The two concentric circles of radius 13 cm and 8 cm. AB is a diameter of the bigger circle and BD is a tangent to the smaller circle touching it at D and intersecting the larger Circle at P on producing. Find the length of AP.

Answer 1

Hint – In order to solve this problem you need to draw the diagram and analyse it to get the length of AP. Similarity of triangles will play the final role in getting the answer.. Use the property that the diagonal of a circle creates a right angle at its circumference.
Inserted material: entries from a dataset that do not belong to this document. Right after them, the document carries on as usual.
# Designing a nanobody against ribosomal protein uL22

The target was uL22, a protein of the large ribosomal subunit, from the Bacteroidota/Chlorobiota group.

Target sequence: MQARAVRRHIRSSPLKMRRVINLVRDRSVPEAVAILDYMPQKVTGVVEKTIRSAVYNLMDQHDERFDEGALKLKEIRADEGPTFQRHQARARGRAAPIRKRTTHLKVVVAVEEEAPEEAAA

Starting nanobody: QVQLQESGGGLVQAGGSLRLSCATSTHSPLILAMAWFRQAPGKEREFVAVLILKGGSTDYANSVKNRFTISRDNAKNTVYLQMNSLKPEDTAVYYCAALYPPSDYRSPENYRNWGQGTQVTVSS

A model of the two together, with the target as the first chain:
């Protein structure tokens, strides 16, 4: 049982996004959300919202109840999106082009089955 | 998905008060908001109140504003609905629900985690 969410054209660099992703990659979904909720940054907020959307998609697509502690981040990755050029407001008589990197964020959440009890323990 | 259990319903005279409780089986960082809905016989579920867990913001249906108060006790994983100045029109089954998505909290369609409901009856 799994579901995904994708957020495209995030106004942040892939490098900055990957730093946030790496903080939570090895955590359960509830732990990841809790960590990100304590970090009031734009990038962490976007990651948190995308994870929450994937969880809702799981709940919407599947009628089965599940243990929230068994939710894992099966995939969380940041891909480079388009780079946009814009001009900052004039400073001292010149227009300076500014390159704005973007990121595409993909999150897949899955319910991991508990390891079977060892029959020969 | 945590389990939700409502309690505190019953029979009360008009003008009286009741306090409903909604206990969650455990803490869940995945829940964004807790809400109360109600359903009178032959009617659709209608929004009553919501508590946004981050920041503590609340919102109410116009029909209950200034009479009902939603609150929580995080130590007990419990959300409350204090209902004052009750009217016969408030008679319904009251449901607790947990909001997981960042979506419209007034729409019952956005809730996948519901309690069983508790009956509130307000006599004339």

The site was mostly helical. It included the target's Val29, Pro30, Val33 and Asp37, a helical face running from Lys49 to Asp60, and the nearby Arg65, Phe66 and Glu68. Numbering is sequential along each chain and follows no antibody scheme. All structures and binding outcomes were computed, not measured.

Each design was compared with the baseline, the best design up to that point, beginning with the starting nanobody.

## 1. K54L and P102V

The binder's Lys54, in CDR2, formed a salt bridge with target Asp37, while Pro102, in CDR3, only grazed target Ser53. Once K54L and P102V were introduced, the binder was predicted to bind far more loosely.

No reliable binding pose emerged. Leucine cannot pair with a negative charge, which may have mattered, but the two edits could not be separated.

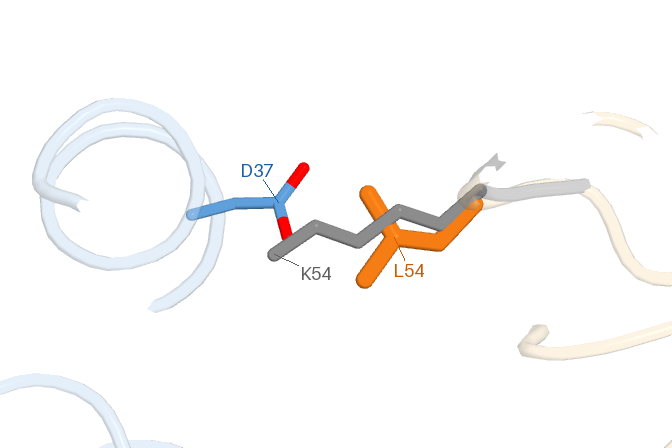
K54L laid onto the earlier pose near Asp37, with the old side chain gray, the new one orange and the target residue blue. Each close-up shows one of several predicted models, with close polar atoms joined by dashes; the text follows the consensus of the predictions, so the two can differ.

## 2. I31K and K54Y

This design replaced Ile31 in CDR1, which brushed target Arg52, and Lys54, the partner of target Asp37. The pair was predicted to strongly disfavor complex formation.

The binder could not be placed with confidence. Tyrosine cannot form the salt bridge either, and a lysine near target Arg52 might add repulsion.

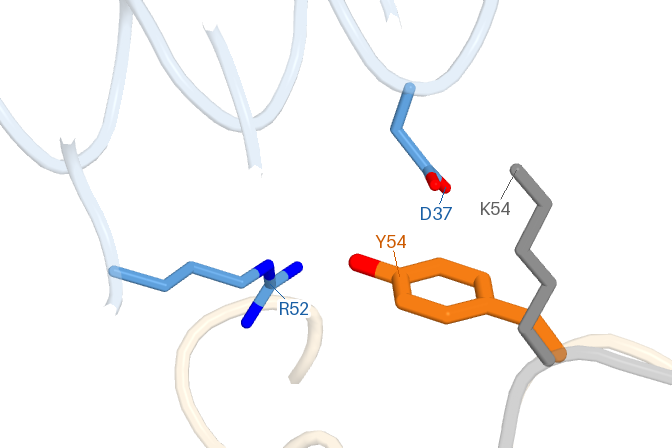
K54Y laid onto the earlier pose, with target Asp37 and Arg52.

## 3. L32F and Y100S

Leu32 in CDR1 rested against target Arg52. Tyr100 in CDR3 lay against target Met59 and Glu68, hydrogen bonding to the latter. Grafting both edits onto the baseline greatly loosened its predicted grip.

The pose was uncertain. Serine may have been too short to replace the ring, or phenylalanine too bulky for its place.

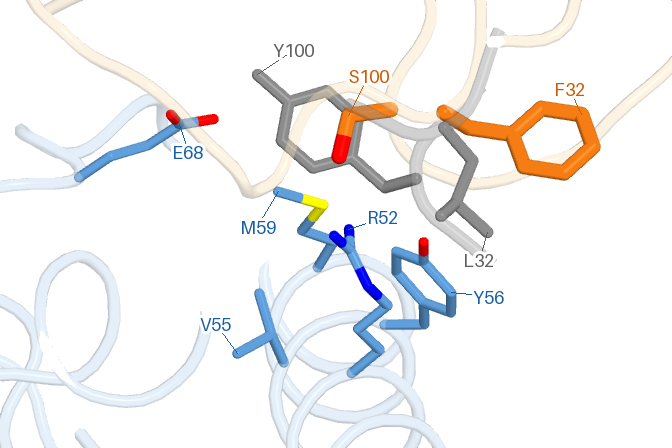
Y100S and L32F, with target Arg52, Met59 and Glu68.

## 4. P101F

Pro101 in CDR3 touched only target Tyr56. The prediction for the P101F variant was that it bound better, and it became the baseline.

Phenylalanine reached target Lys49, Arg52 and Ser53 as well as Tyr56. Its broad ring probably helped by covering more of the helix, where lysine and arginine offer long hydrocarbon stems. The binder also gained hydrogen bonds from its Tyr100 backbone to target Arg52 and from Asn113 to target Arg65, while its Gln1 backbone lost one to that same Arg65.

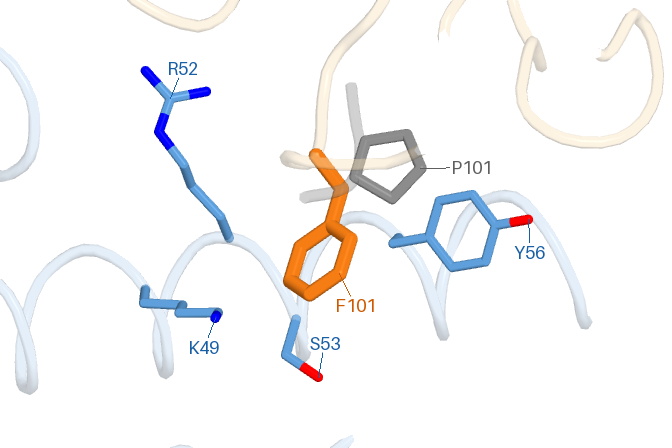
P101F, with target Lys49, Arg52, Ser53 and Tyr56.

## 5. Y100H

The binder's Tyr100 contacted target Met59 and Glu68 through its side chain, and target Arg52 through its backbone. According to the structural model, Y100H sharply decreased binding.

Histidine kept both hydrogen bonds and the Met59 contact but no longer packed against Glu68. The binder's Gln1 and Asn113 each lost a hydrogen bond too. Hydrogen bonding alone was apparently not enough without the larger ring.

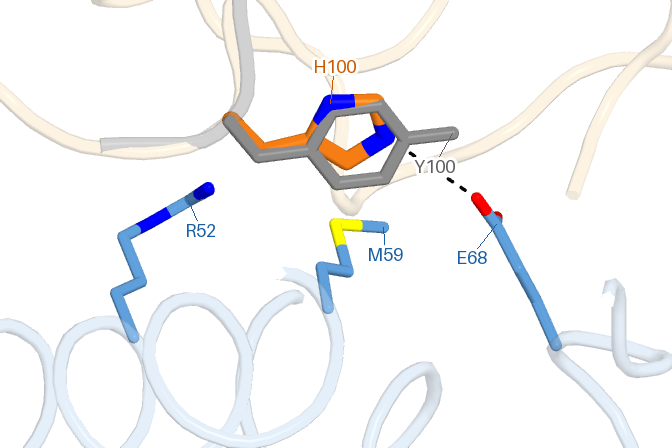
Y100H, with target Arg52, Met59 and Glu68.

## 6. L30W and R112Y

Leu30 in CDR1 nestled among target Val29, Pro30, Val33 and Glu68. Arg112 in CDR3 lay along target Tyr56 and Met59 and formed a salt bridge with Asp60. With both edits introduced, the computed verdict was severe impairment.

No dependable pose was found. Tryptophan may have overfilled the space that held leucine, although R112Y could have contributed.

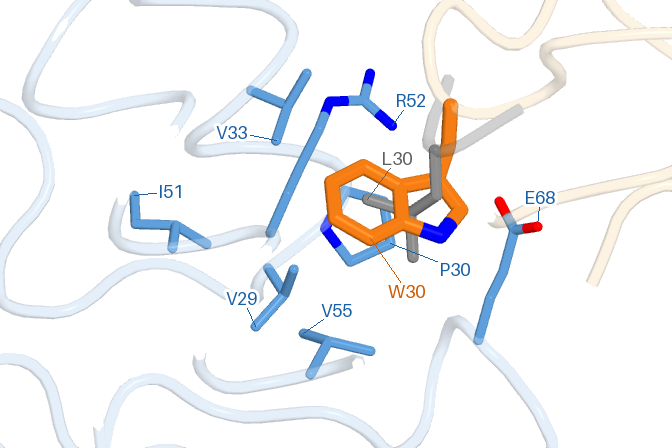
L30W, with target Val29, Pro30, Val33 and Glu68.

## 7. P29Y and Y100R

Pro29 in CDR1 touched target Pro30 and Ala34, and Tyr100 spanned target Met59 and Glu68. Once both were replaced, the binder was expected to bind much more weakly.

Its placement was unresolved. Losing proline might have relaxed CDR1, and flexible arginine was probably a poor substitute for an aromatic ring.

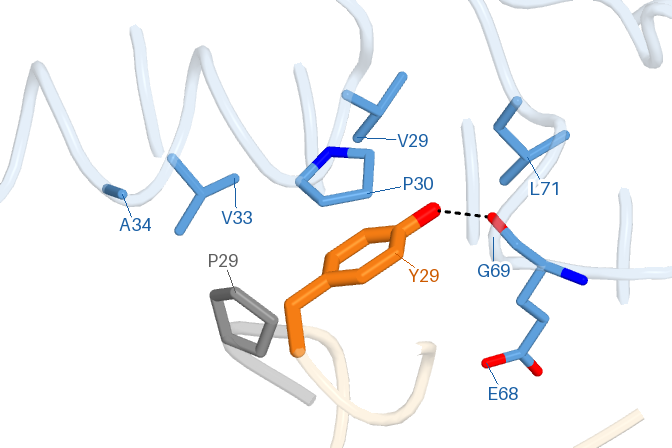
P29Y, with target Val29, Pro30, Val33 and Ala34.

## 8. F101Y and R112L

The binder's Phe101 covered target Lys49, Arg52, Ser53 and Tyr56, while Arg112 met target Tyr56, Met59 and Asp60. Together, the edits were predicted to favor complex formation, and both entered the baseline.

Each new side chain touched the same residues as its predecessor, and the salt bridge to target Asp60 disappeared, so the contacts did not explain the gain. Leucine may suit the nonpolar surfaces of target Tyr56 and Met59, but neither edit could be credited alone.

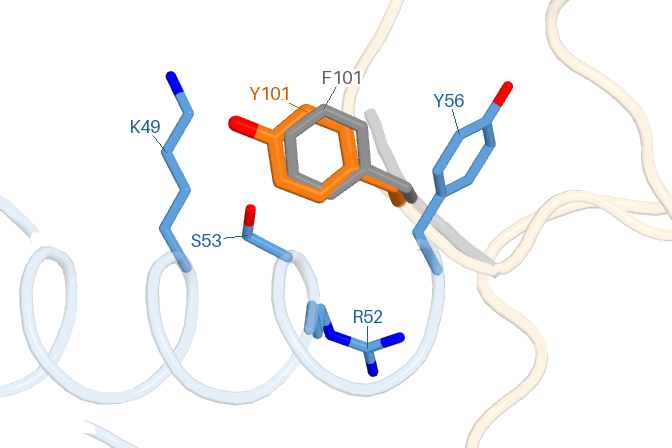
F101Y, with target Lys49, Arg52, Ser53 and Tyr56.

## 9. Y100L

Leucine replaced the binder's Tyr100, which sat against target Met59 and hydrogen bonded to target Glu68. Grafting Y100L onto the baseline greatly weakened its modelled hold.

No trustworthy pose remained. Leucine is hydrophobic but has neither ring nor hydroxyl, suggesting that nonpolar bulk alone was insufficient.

Complete step-by-step answer:

Above figure is the diagram for this problem. We have joined the common centre O and the point D.
It is given that the two concentric circles of radius 13 cm and 8 cm. AB is a diameter of the bigger circle and BD is a tangent to the smaller circle touching it at D and intersecting the larger Circle at P on producing.
So, we can say from the diagram that AB = 13(2) = 26 (diameter of the larger)
OD = 8 cm (Radius of smaller circle)
OB = 13cm (Radius of larger circle)
We know that the end points of the diameter make a right angle on the circle.
So, we can say that angle APB is 90 degrees.
And we also know that angle ODB is also 90 degrees, since OD is the radius and DB is the tangent.
Therefore on considering the triangles APB and ODB we can say,
$\angle {\text{ABP}} = \angle {\text{OBD}}$(Common angles)
$\angle {\text{APB}} = \angle {\text{ODB}}$ (Right angles)
Therefore, $\Delta {\text{APB}} \sim \Delta {\text{ODB}}$ (By angle-angle similarity criteria)
So, we can say that there respective sides are proportional,
So,
$\dfrac{{{\text{AP}}}}{{{\text{OD}}}}{\text{ = }}\dfrac{{{\text{AB}}}}{{{\text{OB}}}}$
On putting the values we get,
$
  \dfrac{{{\text{AP}}}}{{\text{8}}}{\text{ = }}\dfrac{{{\text{26}}}}{{{\text{13}}}} \\
  {\text{AP = 16cm}} \\
$
Hence, the value of AP is 16 cm.

Note – In this problem we have used the concept that if we join the end point of the diameter on the circle then it will construct a right angle triangle right angle on the circle and diameter as hypotenuse. Then we have used the concept that if two triangles are similar then the sides of those triangles are proportional. Proceeding like this will provide you the right answer.